*Data*
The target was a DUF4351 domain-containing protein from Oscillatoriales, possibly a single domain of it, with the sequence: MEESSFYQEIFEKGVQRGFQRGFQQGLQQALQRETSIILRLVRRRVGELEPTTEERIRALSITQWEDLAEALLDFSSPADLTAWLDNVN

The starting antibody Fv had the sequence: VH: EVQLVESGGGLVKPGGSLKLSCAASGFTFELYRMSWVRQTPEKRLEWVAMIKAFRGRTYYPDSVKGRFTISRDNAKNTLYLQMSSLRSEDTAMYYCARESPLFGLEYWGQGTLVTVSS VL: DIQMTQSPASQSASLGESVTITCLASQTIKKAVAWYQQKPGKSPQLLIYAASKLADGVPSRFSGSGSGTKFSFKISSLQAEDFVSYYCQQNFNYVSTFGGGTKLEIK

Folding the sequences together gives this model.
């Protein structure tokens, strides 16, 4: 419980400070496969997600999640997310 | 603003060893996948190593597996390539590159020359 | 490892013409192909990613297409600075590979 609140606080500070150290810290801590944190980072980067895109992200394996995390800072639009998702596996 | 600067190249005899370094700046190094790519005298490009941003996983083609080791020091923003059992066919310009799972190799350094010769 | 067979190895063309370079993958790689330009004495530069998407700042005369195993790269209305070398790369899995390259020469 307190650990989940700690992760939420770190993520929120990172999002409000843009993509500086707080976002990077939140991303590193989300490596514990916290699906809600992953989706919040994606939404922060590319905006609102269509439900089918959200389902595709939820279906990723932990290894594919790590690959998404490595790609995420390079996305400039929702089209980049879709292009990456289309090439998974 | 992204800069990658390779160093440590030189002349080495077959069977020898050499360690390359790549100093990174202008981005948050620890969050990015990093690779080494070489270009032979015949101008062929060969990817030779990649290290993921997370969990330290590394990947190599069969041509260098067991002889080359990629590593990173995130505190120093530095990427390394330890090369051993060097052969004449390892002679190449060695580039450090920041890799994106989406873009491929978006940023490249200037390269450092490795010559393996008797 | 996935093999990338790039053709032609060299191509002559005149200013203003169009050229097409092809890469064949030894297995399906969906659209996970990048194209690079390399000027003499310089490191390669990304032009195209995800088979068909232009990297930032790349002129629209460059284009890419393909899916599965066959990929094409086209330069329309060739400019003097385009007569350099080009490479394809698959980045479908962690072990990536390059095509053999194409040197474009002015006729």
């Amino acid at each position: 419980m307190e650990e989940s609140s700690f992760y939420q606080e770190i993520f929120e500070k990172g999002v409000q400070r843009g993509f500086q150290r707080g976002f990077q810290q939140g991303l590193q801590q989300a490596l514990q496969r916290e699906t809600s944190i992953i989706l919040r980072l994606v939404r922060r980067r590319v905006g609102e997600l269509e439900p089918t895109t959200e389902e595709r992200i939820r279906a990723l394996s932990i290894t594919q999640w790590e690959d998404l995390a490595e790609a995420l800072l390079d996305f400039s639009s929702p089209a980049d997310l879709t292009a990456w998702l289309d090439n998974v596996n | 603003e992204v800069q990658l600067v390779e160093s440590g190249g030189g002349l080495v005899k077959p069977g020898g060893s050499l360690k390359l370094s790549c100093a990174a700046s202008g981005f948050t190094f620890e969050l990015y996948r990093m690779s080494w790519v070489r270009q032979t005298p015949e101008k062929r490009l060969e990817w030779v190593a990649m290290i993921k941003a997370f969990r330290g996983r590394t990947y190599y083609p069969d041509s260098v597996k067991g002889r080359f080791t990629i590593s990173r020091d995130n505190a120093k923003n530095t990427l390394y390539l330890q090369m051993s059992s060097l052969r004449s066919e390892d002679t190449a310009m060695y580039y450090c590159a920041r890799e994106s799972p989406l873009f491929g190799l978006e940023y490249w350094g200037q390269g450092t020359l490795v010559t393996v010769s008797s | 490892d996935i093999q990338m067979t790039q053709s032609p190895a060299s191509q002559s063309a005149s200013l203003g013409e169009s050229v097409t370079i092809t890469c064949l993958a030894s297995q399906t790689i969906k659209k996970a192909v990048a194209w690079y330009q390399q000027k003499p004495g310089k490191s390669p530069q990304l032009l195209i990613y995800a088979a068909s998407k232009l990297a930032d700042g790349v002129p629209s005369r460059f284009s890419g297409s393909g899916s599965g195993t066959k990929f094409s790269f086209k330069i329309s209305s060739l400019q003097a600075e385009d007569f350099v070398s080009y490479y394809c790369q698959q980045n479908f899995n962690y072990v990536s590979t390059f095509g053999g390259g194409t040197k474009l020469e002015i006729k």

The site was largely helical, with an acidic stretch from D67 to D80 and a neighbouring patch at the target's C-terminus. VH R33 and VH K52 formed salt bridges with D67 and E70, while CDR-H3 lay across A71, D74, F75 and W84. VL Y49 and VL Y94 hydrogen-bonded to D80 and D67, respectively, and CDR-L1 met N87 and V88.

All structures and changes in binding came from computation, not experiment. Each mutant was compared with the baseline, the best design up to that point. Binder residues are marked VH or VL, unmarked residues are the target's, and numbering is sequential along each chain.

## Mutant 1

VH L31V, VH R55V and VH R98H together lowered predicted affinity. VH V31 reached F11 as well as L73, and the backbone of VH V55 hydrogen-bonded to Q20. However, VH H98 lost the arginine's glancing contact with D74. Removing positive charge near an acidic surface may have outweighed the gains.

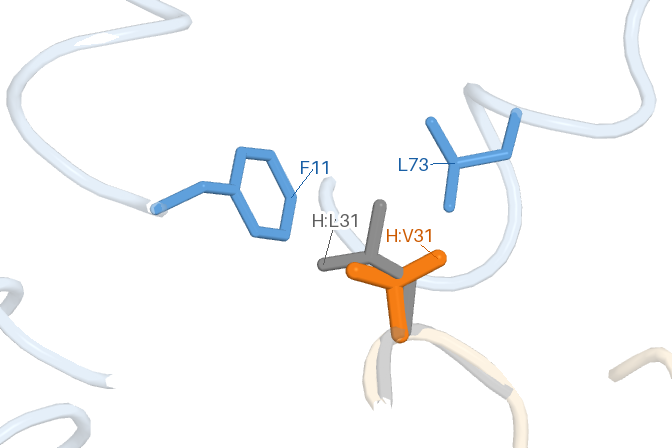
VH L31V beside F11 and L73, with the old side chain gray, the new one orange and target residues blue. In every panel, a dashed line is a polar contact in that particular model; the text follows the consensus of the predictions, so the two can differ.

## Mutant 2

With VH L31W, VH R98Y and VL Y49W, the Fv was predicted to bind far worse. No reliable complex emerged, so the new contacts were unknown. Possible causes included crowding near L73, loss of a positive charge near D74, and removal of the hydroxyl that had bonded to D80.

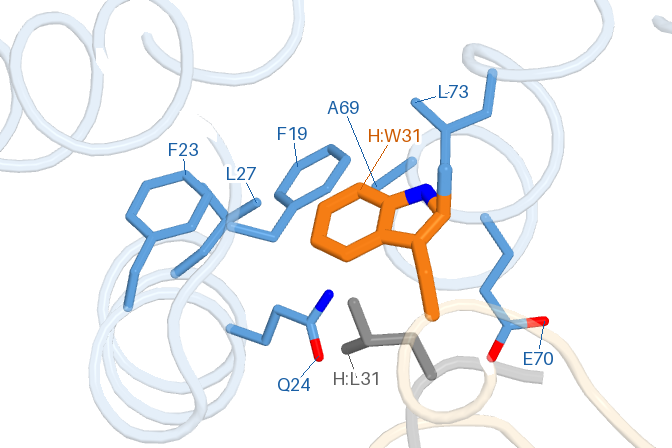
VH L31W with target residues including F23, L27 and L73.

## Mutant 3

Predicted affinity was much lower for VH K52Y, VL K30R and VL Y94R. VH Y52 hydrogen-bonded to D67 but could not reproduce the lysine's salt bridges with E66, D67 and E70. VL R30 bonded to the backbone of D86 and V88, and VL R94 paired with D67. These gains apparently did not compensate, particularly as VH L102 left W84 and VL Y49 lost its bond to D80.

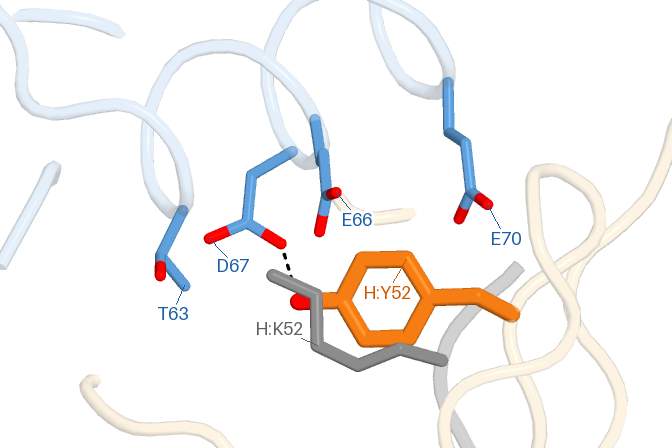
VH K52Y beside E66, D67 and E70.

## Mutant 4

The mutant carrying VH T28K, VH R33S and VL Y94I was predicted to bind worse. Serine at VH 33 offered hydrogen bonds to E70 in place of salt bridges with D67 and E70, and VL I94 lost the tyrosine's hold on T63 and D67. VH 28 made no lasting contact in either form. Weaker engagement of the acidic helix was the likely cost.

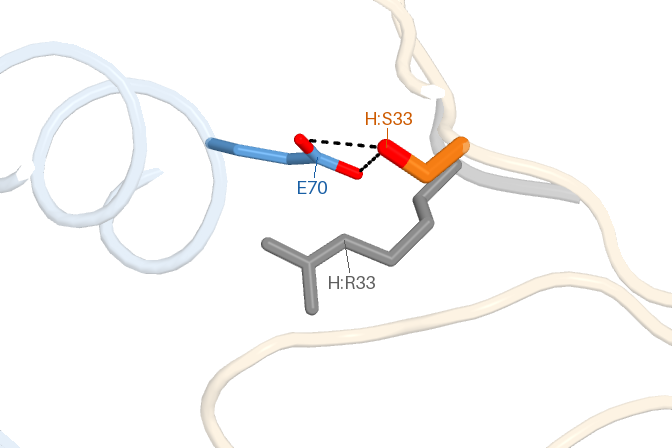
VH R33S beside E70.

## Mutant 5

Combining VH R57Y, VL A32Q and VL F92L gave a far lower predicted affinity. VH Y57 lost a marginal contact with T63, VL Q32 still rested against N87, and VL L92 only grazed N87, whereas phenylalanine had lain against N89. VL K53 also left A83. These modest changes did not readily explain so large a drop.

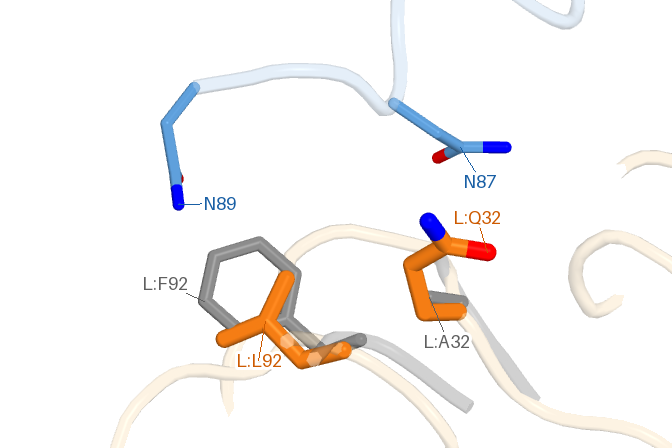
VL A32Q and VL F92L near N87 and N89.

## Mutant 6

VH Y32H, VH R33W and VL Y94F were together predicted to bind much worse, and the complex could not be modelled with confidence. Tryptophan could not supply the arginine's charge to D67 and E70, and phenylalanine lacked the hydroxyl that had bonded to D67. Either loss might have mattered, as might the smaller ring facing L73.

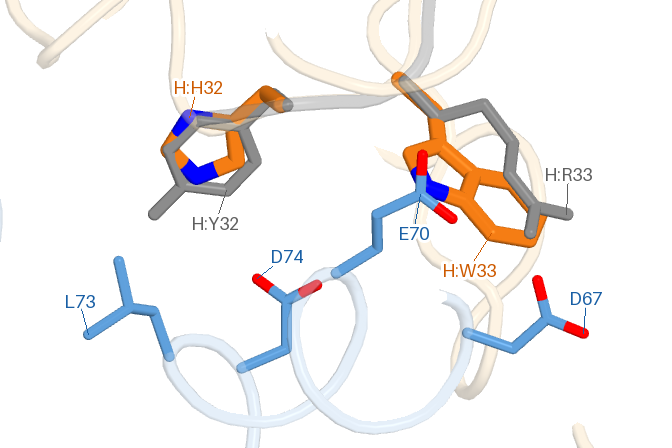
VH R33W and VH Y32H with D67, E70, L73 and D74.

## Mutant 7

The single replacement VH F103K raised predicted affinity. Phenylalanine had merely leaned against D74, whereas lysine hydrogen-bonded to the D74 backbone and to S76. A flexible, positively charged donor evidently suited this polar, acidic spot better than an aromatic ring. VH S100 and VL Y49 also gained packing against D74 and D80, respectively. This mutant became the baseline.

*Exercise requirements*
Without changing a word, retype every entry above, but drop its pictures.

*Task solution*
The target was a DUF4351 domain-containing protein from Oscillatoriales, possibly a single domain of it, with the sequence: MEESSFYQEIFEKGVQRGFQRGFQQGLQQALQRETSIILRLVRRRVGELEPTTEERIRALSITQWEDLAEALLDFSSPADLTAWLDNVN

The starting antibody Fv had the sequence: VH: EVQLVESGGGLVKPGGSLKLSCAASGFTFELYRMSWVRQTPEKRLEWVAMIKAFRGRTYYPDSVKGRFTISRDNAKNTLYLQMSSLRSEDTAMYYCARESPLFGLEYWGQGTLVTVSS VL: DIQMTQSPASQSASLGESVTITCLASQTIKKAVAWYQQKPGKSPQLLIYAASKLADGVPSRFSGSGSGTKFSFKISSLQAEDFVSYYCQQNFNYVSTFGGGTKLEIK

Folding the sequences together gives this model.
């Protein structure tokens, strides 16, 4: 419980400070496969997600999640997310 | 603003060893996948190593597996390539590159020359 | 490892013409192909990613297409600075590979 609140606080500070150290810290801590944190980072980067895109992200394996995390800072639009998702596996 | 600067190249005899370094700046190094790519005298490009941003996983083609080791020091923003059992066919310009799972190799350094010769 | 067979190895063309370079993958790689330009004495530069998407700042005369195993790269209305070398790369899995390259020469 307190650990989940700690992760939420770190993520929120990172999002409000843009993509500086707080976002990077939140991303590193989300490596514990916290699906809600992953989706919040994606939404922060590319905006609102269509439900089918959200389902595709939820279906990723932990290894594919790590690959998404490595790609995420390079996305400039929702089209980049879709292009990456289309090439998974 | 992204800069990658390779160093440590030189002349080495077959069977020898050499360690390359790549100093990174202008981005948050620890969050990015990093690779080494070489270009032979015949101008062929060969990817030779990649290290993921997370969990330290590394990947190599069969041509260098067991002889080359990629590593990173995130505190120093530095990427390394330890090369051993060097052969004449390892002679190449060695580039450090920041890799994106989406873009491929978006940023490249200037390269450092490795010559393996008797 | 996935093999990338790039053709032609060299191509002559005149200013203003169009050229097409092809890469064949030894297995399906969906659209996970990048194209690079390399000027003499310089490191390669990304032009195209995800088979068909232009990297930032790349002129629209460059284009890419393909899916599965066959990929094409086209330069329309060739400019003097385009007569350099080009490479394809698959980045479908962690072990990536390059095509053999194409040197474009002015006729």
């Amino acid at each position: 419980m307190e650990e989940s609140s700690f992760y939420q606080e770190i993520f929120e500070k990172g999002v409000q400070r843009g993509f500086q150290r707080g976002f990077q810290q939140g991303l590193q801590q989300a490596l514990q496969r916290e699906t809600s944190i992953i989706l919040r980072l994606v939404r922060r980067r590319v905006g609102e997600l269509e439900p089918t895109t959200e389902e595709r992200i939820r279906a990723l394996s932990i290894t594919q999640w790590e690959d998404l995390a490595e790609a995420l800072l390079d996305f400039s639009s929702p089209a980049d997310l879709t292009a990456w998702l289309d090439n998974v596996n | 603003e992204v800069q990658l600067v390779e160093s440590g190249g030189g002349l080495v005899k077959p069977g020898g060893s050499l360690k390359l370094s790549c100093a990174a700046s202008g981005f948050t190094f620890e969050l990015y996948r990093m690779s080494w790519v070489r270009q032979t005298p015949e101008k062929r490009l060969e990817w030779v190593a990649m290290i993921k941003a997370f969990r330290g996983r590394t990947y190599y083609p069969d041509s260098v597996k067991g002889r080359f080791t990629i590593s990173r020091d995130n505190a120093k923003n530095t990427l390394y390539l330890q090369m051993s059992s060097l052969r004449s066919e390892d002679t190449a310009m060695y580039y450090c590159a920041r890799e994106s799972p989406l873009f491929g190799l978006e940023y490249w350094g200037q390269g450092t020359l490795v010559t393996v010769s008797s | 490892d996935i093999q990338m067979t790039q053709s032609p190895a060299s191509q002559s063309a005149s200013l203003g013409e169009s050229v097409t370079i092809t890469c064949l993958a030894s297995q399906t790689i969906k659209k996970a192909v990048a194209w690079y330009q390399q000027k003499p004495g310089k490191s390669p530069q990304l032009l195209i990613y995800a088979a068909s998407k232009l990297a930032d700042g790349v002129p629209s005369r460059f284009s890419g297409s393909g899916s599965g195993t066959k990929f094409s790269f086209k330069i329309s209305s060739l400019q003097a600075e385009d007569f350099v070398s080009y490479y394809c790369q698959q980045n479908f899995n962690y072990v990536s590979t390059f095509g053999g390259g194409t040197k474009l020469e002015i006729k």

The site was largely helical, with an acidic stretch from D67 to D80 and a neighbouring patch at the target's C-terminus. VH R33 and VH K52 formed salt bridges with D67 and E70, while CDR-H3 lay across A71, D74, F75 and W84. VL Y49 and VL Y94 hydrogen-bonded to D80 and D67, respectively, and CDR-L1 met N87 and V88.

All structures and changes in binding came from computation, not experiment. Each mutant was compared with the baseline, the best design up to that point. Binder residues are marked VH or VL, unmarked residues are the target's, and numbering is sequential along each chain.

## Mutant 1

VH L31V, VH R55V and VH R98H together lowered predicted affinity. VH V31 reached F11 as well as L73, and the backbone of VH V55 hydrogen-bonded to Q20. However, VH H98 lost the arginine's glancing contact with D74. Removing positive charge near an acidic surface may have outweighed the gains.

VH L31V beside F11 and L73, with the old side chain gray, the new one orange and target residues blue. In every panel, a dashed line is a polar contact in that particular model; the text follows the consensus of the predictions, so the two can differ.

## Mutant 2

With VH L31W, VH R98Y and VL Y49W, the Fv was predicted to bind far worse. No reliable complex emerged, so the new contacts were unknown. Possible causes included crowding near L73, loss of a positive charge near D74, and removal of the hydroxyl that had bonded to D80.

VH L31W with target residues including F23, L27 and L73.

## Mutant 3

Predicted affinity was much lower for VH K52Y, VL K30R and VL Y94R. VH Y52 hydrogen-bonded to D67 but could not reproduce the lysine's salt bridges with E66, D67 and E70. VL R30 bonded to the backbone of D86 and V88, and VL R94 paired with D67. These gains apparently did not compensate, particularly as VH L102 left W84 and VL Y49 lost its bond to D80.

VH K52Y beside E66, D67 and E70.

## Mutant 4

The mutant carrying VH T28K, VH R33S and VL Y94I was predicted to bind worse. Serine at VH 33 offered hydrogen bonds to E70 in place of salt bridges with D67 and E70, and VL I94 lost the tyrosine's hold on T63 and D67. VH 28 made no lasting contact in either form. Weaker engagement of the acidic helix was the likely cost.

VH R33S beside E70.

## Mutant 5

Combining VH R57Y, VL A32Q and VL F92L gave a far lower predicted affinity. VH Y57 lost a marginal contact with T63, VL Q32 still rested against N87, and VL L92 only grazed N87, whereas phenylalanine had lain against N89. VL K53 also left A83. These modest changes did not readily explain so large a drop.

VL A32Q and VL F92L near N87 and N89.

## Mutant 6

VH Y32H, VH R33W and VL Y94F were together predicted to bind much worse, and the complex could not be modelled with confidence. Tryptophan could not supply the arginine's charge to D67 and E70, and phenylalanine lacked the hydroxyl that had bonded to D67. Either loss might have mattered, as might the smaller ring facing L73.

VH R33W and VH Y32H with D67, E70, L73 and D74.

## Mutant 7

The single replacement VH F103K raised predicted affinity. Phenylalanine had merely leaned against D74, whereas lysine hydrogen-bonded to the D74 backbone and to S76. A flexible, positively charged donor evidently suited this polar, acidic spot better than an aromatic ring. VH S100 and VL Y49 also gained packing against D74 and D80, respectively. This mutant became the baseline.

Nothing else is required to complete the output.